The girls sat at the table in their underwear again that night since the house was hot. They cooked dinner with the wood stove because they had gone too many nights eating sandwiches. Clara knew they weren’t eating healthily and decided to heat vegetables to go along with canned chicken. They took ice cold baths after dinner—a temporary relief—but found themselves sweating all over again the moment they got out.
“I don’t know if I made friends today,” Clara admitted. “But I think I may have.”
Beatrice’s face lit up. “Oh do tell, Clara!” she squealed.
“Well, three girls approached me in the cafeteria today,” Clara began.
“Uh huh.”
“They asked me my name and told me I was pretty. They said I was a rock star and that rock stars put bitches in their places,” Clara said. Her brows furrowed in reflection.

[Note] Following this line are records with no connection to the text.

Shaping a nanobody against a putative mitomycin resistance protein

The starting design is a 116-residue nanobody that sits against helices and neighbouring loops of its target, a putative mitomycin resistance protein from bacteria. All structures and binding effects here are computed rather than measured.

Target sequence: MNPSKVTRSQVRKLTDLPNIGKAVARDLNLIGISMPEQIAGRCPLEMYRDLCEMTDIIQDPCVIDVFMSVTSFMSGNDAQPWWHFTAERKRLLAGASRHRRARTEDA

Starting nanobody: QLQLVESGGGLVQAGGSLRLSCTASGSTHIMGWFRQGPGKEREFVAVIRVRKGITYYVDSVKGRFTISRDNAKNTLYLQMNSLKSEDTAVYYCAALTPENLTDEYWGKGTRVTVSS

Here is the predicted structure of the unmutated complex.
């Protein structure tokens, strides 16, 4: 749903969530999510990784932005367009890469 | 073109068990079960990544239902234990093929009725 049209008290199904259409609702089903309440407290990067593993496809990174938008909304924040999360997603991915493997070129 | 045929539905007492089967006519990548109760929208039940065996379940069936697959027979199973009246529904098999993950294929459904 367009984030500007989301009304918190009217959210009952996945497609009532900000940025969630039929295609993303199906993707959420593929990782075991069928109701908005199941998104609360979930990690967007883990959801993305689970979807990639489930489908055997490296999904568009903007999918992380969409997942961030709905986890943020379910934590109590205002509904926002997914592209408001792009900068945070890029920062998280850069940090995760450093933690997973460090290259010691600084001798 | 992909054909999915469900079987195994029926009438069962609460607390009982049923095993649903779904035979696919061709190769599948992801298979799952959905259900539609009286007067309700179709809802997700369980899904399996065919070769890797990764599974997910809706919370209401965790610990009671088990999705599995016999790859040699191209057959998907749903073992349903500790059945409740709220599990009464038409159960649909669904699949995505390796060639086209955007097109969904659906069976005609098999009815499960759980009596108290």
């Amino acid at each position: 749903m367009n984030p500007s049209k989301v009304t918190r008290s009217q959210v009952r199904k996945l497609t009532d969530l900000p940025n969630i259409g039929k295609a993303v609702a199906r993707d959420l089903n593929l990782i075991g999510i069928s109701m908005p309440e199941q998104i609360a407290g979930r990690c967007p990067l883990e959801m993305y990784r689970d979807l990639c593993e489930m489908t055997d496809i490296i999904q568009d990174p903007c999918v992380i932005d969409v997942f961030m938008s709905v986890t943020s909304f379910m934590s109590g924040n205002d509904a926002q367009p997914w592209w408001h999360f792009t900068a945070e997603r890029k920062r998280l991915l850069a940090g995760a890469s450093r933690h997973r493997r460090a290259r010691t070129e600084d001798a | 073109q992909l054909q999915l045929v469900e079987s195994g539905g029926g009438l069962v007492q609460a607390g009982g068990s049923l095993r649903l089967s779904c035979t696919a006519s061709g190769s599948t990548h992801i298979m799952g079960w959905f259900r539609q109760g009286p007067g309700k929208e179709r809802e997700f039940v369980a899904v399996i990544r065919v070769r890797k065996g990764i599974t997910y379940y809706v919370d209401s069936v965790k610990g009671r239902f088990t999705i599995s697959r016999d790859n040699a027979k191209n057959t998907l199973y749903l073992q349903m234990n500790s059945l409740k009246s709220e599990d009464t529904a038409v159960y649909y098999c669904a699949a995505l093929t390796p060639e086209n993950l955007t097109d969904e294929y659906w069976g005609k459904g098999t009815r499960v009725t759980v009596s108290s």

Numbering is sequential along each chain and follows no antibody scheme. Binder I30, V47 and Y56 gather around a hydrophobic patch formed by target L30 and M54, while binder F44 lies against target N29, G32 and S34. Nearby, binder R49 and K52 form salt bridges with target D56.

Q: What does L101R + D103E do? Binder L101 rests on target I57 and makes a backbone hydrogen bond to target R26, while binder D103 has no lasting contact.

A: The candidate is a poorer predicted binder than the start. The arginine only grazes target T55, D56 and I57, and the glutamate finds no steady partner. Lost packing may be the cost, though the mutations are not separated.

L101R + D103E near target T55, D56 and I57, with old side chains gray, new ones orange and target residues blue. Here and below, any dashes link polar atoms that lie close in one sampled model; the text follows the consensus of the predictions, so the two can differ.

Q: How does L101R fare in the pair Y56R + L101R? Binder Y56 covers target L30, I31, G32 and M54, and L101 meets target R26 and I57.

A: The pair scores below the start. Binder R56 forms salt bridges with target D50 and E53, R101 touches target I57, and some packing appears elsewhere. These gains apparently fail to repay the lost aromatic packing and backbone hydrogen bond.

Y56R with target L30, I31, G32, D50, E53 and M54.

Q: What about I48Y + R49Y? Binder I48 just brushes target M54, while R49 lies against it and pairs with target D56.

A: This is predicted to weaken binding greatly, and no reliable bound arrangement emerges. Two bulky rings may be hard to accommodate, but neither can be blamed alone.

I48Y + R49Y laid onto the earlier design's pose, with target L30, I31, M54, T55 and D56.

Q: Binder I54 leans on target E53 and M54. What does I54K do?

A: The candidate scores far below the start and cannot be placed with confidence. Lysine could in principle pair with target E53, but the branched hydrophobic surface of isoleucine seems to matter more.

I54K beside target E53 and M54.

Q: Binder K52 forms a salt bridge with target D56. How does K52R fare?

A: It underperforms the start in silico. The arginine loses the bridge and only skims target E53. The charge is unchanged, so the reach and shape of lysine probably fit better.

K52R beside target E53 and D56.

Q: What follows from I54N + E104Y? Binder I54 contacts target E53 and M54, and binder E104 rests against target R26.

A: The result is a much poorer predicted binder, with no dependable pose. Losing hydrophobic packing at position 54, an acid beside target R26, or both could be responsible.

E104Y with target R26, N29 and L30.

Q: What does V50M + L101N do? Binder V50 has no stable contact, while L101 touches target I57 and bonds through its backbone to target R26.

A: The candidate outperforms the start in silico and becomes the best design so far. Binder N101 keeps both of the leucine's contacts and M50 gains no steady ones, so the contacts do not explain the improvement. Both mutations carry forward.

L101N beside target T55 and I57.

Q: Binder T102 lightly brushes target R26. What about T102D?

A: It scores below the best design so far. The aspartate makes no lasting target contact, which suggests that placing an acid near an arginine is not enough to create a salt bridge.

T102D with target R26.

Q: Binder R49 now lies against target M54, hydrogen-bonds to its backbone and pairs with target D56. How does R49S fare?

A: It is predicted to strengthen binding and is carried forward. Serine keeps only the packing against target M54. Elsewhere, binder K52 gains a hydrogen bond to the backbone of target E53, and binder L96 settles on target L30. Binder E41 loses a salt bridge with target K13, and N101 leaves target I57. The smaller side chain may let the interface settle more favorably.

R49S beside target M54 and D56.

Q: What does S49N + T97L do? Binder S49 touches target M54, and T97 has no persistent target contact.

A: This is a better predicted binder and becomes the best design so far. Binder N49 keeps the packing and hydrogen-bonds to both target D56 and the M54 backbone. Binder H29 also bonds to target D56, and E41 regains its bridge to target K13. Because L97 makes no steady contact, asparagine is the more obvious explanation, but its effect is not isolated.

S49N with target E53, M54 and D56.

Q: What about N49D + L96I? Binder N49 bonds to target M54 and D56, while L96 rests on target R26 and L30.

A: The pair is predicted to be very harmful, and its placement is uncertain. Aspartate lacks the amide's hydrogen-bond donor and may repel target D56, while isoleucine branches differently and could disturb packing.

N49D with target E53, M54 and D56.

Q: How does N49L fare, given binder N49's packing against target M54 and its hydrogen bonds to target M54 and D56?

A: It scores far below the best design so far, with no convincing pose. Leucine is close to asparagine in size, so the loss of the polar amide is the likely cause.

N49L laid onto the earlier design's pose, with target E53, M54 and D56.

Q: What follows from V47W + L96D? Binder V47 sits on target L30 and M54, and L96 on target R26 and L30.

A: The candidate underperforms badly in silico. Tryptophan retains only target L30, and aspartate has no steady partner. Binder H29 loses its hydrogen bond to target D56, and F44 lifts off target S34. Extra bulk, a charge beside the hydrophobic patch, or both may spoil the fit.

Beatrice furrowed her own brows. “I don’t know what that means.”
“Me neither,” Clara admitted. “But they were nice to me. They told me I have a lot to learn. I think they want to teach me things, but I don’t know if I want to learn them.”
“They sound very worldly, Clara,” Beatrice said. “I don’t see that as being bad.”
“Oh, you don’t?” Clara asked amused.
“Not at all,” Beatrice replied. “Be their friend and let them teach you. I wish I had friends to teach me things. I’m always the one instructing others and it gets so terribly . . . monotonous.” She looked at Clara expectantly.
“Congratulations on learning a new word today, Bea,” Clara said.
Beatrice clapped her hands and giggled. “Isn’t it a beautiful word, Clara? Even though it means something boring? I just love saying it!”
Clara laughed, accidentally slicing through the bar code of one of her coupons.
“Darn it,” she said. “You think tape will be alright?”
“I don’t know,” Beatrice said. “I don’t know anything about coupons.”
Clara got up from the table and went in search of tape. She rifled through the kitchen drawers as Beatrice talked.